■ TASK
Transcribe each line of the material as it is, and drop any picture.

■ THE DATA
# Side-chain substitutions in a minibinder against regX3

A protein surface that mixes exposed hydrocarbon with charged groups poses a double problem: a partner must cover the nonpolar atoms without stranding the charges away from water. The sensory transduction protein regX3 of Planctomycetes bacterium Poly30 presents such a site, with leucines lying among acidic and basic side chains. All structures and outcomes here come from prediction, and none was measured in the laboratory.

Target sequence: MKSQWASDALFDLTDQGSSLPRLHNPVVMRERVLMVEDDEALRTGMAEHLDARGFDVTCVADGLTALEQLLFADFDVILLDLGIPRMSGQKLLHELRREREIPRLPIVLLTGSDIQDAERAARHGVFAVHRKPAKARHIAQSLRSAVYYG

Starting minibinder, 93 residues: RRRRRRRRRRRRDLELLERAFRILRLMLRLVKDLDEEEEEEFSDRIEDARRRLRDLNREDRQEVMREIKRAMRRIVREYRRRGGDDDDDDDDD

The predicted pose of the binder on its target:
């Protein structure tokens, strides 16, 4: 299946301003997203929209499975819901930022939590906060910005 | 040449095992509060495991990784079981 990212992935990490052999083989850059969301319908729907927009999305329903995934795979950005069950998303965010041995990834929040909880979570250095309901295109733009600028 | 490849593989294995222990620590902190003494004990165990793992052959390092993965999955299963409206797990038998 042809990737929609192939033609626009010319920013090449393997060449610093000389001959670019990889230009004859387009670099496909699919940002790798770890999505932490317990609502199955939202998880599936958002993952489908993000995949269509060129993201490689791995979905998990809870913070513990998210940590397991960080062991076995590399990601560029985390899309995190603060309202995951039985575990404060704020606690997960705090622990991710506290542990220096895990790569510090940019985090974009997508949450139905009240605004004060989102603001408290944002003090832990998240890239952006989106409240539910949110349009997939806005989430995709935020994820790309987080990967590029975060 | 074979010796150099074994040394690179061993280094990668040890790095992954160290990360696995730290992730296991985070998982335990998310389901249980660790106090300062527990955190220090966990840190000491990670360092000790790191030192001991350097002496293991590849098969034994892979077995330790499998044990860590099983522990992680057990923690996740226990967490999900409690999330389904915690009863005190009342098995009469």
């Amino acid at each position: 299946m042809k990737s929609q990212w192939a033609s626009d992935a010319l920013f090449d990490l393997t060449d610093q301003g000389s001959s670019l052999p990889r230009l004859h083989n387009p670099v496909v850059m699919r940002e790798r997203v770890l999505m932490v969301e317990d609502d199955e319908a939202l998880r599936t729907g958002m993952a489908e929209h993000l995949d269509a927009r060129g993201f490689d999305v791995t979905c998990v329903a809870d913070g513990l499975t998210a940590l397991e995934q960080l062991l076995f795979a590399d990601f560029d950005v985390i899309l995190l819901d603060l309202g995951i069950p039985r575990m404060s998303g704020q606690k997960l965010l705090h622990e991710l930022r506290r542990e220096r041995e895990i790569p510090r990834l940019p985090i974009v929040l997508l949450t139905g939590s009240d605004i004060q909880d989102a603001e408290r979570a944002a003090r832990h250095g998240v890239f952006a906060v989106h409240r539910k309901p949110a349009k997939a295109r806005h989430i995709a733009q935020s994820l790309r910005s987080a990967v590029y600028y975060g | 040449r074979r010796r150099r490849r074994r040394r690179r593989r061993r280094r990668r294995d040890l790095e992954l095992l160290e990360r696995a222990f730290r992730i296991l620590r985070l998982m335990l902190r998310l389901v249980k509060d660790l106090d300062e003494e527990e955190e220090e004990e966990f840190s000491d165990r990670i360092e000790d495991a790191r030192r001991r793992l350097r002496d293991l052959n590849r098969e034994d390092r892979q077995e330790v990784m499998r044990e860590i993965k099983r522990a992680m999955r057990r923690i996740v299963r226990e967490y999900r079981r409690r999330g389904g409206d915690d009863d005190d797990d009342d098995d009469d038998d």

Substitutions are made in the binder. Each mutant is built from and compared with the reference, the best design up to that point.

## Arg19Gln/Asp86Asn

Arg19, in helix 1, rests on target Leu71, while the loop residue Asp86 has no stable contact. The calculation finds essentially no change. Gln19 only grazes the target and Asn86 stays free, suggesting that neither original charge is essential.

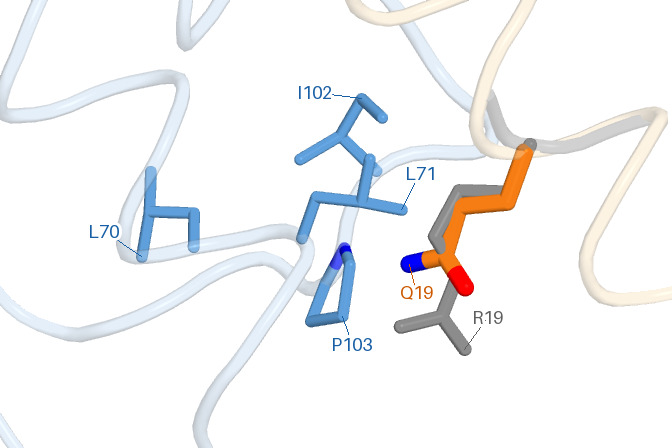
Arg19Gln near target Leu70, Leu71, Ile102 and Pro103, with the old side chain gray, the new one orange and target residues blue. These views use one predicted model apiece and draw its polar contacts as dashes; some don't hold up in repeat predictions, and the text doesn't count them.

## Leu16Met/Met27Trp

■ RESPONSE BELOW
# Side-chain substitutions in a minibinder against regX3

A protein surface that mixes exposed hydrocarbon with charged groups poses a double problem: a partner must cover the nonpolar atoms without stranding the charges away from water. The sensory transduction protein regX3 of Planctomycetes bacterium Poly30 presents such a site, with leucines lying among acidic and basic side chains. All structures and outcomes here come from prediction, and none was measured in the laboratory.

Target sequence: MKSQWASDALFDLTDQGSSLPRLHNPVVMRERVLMVEDDEALRTGMAEHLDARGFDVTCVADGLTALEQLLFADFDVILLDLGIPRMSGQKLLHELRREREIPRLPIVLLTGSDIQDAERAARHGVFAVHRKPAKARHIAQSLRSAVYYG

Starting minibinder, 93 residues: RRRRRRRRRRRRDLELLERAFRILRLMLRLVKDLDEEEEEEFSDRIEDARRRLRDLNREDRQEVMREIKRAMRRIVREYRRRGGDDDDDDDDD

The predicted pose of the binder on its target:
């Protein structure tokens, strides 16, 4: 299946301003997203929209499975819901930022939590906060910005 | 040449095992509060495991990784079981 990212992935990490052999083989850059969301319908729907927009999305329903995934795979950005069950998303965010041995990834929040909880979570250095309901295109733009600028 | 490849593989294995222990620590902190003494004990165990793992052959390092993965999955299963409206797990038998 042809990737929609192939033609626009010319920013090449393997060449610093000389001959670019990889230009004859387009670099496909699919940002790798770890999505932490317990609502199955939202998880599936958002993952489908993000995949269509060129993201490689791995979905998990809870913070513990998210940590397991960080062991076995590399990601560029985390899309995190603060309202995951039985575990404060704020606690997960705090622990991710506290542990220096895990790569510090940019985090974009997508949450139905009240605004004060989102603001408290944002003090832990998240890239952006989106409240539910949110349009997939806005989430995709935020994820790309987080990967590029975060 | 074979010796150099074994040394690179061993280094990668040890790095992954160290990360696995730290992730296991985070998982335990998310389901249980660790106090300062527990955190220090966990840190000491990670360092000790790191030192001991350097002496293991590849098969034994892979077995330790499998044990860590099983522990992680057990923690996740226990967490999900409690999330389904915690009863005190009342098995009469």
């Amino acid at each position: 299946m042809k990737s929609q990212w192939a033609s626009d992935a010319l920013f090449d990490l393997t060449d610093q301003g000389s001959s670019l052999p990889r230009l004859h083989n387009p670099v496909v850059m699919r940002e790798r997203v770890l999505m932490v969301e317990d609502d199955e319908a939202l998880r599936t729907g958002m993952a489908e929209h993000l995949d269509a927009r060129g993201f490689d999305v791995t979905c998990v329903a809870d913070g513990l499975t998210a940590l397991e995934q960080l062991l076995f795979a590399d990601f560029d950005v985390i899309l995190l819901d603060l309202g995951i069950p039985r575990m404060s998303g704020q606690k997960l965010l705090h622990e991710l930022r506290r542990e220096r041995e895990i790569p510090r990834l940019p985090i974009v929040l997508l949450t139905g939590s009240d605004i004060q909880d989102a603001e408290r979570a944002a003090r832990h250095g998240v890239f952006a906060v989106h409240r539910k309901p949110a349009k997939a295109r806005h989430i995709a733009q935020s994820l790309r910005s987080a990967v590029y600028y975060g | 040449r074979r010796r150099r490849r074994r040394r690179r593989r061993r280094r990668r294995d040890l790095e992954l095992l160290e990360r696995a222990f730290r992730i296991l620590r985070l998982m335990l902190r998310l389901v249980k509060d660790l106090d300062e003494e527990e955190e220090e004990e966990f840190s000491d165990r990670i360092e000790d495991a790191r030192r001991r793992l350097r002496d293991l052959n590849r098969e034994d390092r892979q077995e330790v990784m499998r044990e860590i993965k099983r522990a992680m999955r057990r923690i996740v299963r226990e967490y999900r079981r409690r999330g389904g409206d915690d009863d005190d797990d009342d098995d009469d038998d």

Substitutions are made in the binder. Each mutant is built from and compared with the reference, the best design up to that point.

## Arg19Gln/Asp86Asn

Arg19, in helix 1, rests on target Leu71, while the loop residue Asp86 has no stable contact. The calculation finds essentially no change. Gln19 only grazes the target and Asn86 stays free, suggesting that neither original charge is essential.

Arg19Gln near target Leu70, Leu71, Ile102 and Pro103, with the old side chain gray, the new one orange and target residues blue. These views use one predicted model apiece and draw its polar contacts as dashes; some don't hold up in repeat predictions, and the text doesn't count them.

## Leu16Met/Met27Trp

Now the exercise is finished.